• _ASSIGNMENT_: In the records below, count the lines that have "scheme" and answer with the number alone.

• _GIVEN DATA_:
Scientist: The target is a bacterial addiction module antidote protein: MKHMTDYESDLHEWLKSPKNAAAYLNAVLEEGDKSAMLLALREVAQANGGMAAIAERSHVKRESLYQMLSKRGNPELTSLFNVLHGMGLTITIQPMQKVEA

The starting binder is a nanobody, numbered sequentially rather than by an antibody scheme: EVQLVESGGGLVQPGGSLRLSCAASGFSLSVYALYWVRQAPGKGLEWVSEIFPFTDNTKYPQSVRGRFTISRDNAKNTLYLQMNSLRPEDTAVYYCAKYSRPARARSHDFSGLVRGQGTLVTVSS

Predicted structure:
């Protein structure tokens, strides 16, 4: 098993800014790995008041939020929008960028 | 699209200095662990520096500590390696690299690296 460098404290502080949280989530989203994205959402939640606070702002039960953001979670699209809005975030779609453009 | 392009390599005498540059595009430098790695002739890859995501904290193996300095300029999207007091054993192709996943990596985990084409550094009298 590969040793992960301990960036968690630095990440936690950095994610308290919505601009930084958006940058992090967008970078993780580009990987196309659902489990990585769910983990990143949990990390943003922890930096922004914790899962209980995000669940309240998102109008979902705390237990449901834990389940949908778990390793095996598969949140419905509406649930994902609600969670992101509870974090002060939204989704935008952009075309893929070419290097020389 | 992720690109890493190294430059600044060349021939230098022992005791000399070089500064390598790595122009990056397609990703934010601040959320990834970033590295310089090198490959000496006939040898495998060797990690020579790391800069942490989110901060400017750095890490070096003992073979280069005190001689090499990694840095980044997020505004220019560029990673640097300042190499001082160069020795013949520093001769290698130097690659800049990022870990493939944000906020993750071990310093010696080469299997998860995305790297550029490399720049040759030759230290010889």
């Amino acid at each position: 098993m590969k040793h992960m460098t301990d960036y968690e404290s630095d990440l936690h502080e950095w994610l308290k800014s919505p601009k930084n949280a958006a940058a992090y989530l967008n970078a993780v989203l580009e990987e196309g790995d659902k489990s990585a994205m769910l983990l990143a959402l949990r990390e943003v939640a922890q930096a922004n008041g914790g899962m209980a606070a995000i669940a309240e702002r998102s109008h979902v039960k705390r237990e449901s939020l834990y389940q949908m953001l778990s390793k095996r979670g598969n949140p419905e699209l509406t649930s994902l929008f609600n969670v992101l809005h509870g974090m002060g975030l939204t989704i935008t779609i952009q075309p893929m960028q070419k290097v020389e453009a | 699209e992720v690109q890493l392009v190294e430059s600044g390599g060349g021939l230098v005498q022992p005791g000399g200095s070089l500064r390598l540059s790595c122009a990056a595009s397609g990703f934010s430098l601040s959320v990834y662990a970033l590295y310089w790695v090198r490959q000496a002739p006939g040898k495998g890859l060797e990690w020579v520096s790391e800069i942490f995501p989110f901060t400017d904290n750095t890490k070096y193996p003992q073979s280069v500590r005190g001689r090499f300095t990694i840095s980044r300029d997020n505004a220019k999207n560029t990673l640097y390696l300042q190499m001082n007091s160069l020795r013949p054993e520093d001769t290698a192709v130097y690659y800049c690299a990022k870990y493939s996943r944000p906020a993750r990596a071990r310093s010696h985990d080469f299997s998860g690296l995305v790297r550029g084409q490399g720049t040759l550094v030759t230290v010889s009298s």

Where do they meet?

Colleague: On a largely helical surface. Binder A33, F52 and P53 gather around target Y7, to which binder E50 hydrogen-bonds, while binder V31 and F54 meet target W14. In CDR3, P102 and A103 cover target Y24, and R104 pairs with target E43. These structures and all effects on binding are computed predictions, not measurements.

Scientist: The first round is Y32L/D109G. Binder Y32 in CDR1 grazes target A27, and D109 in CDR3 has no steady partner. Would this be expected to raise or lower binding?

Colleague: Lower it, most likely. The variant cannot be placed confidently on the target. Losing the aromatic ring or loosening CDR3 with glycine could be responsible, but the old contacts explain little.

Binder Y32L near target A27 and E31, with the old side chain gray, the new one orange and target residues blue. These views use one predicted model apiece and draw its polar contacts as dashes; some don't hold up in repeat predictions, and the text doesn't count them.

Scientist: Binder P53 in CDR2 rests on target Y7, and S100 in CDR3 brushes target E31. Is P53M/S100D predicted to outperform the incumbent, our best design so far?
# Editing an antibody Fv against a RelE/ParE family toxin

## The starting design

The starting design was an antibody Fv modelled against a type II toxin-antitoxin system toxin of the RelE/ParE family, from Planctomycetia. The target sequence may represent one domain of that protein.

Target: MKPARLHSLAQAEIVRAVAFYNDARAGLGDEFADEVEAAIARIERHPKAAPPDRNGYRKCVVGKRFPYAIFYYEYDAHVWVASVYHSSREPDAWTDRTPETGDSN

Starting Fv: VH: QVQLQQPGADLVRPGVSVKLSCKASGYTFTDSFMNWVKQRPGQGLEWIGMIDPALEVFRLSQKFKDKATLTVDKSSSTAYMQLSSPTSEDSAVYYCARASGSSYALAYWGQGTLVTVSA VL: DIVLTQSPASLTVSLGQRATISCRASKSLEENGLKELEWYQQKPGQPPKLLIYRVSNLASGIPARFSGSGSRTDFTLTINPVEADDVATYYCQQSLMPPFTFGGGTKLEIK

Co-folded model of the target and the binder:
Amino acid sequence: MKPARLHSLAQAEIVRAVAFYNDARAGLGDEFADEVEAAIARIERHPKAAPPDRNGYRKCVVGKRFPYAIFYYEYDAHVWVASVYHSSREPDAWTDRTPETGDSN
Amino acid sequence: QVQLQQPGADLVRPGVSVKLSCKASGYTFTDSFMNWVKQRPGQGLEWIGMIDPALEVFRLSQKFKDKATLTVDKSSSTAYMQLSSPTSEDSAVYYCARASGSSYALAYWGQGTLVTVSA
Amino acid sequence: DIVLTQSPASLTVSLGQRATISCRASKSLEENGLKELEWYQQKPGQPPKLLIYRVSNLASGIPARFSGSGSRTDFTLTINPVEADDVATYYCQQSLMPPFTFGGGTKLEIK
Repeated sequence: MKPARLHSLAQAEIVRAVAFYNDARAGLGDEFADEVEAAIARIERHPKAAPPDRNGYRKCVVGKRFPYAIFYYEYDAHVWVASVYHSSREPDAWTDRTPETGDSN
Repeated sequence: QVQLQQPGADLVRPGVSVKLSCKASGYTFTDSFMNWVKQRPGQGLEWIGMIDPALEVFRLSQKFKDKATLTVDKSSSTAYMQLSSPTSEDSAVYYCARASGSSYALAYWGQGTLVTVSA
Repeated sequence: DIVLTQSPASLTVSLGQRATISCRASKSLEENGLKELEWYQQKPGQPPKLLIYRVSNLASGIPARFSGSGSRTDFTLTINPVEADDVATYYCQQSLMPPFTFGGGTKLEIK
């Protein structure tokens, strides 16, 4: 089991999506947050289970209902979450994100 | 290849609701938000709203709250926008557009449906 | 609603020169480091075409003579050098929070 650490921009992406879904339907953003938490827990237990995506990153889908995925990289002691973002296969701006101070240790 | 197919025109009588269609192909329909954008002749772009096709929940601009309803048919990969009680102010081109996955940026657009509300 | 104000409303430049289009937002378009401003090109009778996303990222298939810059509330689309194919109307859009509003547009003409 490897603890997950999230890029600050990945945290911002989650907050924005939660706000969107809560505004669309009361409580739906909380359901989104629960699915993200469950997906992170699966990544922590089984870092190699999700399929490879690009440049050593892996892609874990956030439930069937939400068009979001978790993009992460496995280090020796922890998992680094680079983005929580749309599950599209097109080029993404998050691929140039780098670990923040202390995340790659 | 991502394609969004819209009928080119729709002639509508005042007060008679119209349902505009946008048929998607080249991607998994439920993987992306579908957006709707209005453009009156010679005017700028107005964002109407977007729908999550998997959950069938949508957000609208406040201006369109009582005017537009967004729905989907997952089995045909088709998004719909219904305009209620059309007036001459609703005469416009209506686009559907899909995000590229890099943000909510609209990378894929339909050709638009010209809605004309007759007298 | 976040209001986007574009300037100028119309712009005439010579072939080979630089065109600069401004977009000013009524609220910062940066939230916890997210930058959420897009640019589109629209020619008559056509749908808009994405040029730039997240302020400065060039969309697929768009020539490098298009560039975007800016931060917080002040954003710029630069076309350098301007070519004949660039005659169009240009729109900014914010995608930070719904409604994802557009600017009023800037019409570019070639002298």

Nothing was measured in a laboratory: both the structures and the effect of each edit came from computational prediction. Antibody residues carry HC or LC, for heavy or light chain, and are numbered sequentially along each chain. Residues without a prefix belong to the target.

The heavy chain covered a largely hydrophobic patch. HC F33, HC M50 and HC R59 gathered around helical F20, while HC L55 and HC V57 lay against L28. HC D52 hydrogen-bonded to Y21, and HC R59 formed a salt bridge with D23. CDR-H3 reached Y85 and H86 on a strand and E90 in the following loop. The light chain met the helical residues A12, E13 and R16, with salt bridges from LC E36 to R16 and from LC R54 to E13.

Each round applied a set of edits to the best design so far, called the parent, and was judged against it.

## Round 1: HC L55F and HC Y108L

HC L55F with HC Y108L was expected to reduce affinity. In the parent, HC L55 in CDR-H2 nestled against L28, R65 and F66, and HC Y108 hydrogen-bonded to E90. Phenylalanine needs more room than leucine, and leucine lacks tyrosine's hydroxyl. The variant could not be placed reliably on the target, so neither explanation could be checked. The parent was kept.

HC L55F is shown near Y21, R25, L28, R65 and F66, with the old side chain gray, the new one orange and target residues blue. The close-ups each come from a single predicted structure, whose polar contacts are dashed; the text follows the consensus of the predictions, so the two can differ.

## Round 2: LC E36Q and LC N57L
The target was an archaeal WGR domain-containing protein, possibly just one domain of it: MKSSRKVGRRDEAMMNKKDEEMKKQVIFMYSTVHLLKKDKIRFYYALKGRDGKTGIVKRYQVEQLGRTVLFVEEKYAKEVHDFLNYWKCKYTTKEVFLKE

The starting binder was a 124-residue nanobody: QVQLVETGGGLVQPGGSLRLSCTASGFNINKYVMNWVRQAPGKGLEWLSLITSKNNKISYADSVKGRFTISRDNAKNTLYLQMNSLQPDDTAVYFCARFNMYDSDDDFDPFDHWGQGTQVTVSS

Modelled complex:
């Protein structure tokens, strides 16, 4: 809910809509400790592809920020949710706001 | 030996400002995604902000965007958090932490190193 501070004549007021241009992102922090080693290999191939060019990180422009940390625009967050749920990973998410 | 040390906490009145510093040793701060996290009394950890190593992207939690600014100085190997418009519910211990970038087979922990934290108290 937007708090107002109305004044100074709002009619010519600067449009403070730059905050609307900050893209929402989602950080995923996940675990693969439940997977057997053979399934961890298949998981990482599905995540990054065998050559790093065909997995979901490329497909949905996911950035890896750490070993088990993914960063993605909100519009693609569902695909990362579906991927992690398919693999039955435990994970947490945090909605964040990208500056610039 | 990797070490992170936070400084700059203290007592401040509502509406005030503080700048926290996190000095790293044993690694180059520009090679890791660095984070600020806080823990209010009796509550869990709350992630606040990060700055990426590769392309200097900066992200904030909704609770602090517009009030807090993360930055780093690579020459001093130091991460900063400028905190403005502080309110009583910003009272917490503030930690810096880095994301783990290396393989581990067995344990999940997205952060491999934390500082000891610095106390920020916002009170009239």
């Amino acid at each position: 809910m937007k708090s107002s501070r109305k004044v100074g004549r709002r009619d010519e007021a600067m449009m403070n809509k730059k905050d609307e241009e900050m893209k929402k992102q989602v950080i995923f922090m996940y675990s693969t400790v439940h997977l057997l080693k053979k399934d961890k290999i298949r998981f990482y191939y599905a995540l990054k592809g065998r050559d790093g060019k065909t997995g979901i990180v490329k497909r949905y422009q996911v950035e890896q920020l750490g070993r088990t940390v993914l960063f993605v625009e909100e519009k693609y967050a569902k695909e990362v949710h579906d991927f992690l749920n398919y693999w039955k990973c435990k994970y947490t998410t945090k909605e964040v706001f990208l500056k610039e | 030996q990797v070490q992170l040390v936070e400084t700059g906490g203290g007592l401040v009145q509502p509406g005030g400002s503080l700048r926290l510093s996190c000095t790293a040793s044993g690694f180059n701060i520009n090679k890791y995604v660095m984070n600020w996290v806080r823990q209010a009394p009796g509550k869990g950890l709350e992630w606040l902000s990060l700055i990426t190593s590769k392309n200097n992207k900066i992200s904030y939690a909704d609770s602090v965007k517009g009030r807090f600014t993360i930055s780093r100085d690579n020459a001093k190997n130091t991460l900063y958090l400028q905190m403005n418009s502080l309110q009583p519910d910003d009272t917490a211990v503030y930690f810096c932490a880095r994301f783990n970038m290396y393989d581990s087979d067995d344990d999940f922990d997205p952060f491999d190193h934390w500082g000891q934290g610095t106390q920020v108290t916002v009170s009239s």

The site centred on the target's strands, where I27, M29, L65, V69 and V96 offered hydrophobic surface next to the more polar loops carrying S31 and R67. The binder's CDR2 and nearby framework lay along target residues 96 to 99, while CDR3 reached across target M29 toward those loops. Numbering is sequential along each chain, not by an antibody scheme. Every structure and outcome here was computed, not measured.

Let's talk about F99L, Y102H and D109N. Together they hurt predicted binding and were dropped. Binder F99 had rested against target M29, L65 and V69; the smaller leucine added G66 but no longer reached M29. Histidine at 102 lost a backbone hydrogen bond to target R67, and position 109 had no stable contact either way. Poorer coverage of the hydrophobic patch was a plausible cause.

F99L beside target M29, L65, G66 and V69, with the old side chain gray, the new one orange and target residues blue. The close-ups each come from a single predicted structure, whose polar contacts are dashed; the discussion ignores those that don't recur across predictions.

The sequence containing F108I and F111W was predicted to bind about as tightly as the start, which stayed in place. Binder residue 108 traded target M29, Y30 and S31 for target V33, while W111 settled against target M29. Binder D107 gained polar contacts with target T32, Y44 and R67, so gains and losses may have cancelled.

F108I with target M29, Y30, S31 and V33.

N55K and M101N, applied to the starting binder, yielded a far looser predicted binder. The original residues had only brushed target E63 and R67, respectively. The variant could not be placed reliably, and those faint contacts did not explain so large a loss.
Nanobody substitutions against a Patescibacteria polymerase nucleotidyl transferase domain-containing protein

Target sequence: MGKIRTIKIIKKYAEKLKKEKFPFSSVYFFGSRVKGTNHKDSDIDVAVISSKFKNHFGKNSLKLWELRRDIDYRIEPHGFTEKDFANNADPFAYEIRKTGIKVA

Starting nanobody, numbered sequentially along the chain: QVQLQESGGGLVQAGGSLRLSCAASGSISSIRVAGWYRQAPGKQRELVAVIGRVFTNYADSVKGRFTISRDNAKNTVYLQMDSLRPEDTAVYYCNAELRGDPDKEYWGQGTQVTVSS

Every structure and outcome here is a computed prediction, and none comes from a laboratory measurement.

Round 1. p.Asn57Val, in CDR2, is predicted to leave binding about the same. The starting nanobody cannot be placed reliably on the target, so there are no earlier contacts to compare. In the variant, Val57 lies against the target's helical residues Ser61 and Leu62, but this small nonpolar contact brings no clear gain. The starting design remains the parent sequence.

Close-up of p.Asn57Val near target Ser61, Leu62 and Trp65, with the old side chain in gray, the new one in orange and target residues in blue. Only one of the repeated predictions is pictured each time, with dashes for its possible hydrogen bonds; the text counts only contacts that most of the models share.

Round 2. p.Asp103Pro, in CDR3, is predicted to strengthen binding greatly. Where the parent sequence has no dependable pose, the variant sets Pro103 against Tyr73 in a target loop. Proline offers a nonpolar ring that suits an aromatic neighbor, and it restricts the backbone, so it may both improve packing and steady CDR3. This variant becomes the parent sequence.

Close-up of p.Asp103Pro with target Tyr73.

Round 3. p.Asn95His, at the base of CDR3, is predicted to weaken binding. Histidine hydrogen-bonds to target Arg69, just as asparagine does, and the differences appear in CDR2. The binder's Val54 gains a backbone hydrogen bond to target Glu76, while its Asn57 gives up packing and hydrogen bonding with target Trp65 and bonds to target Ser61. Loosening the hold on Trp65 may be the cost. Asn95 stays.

• _TASK RESULT_: 2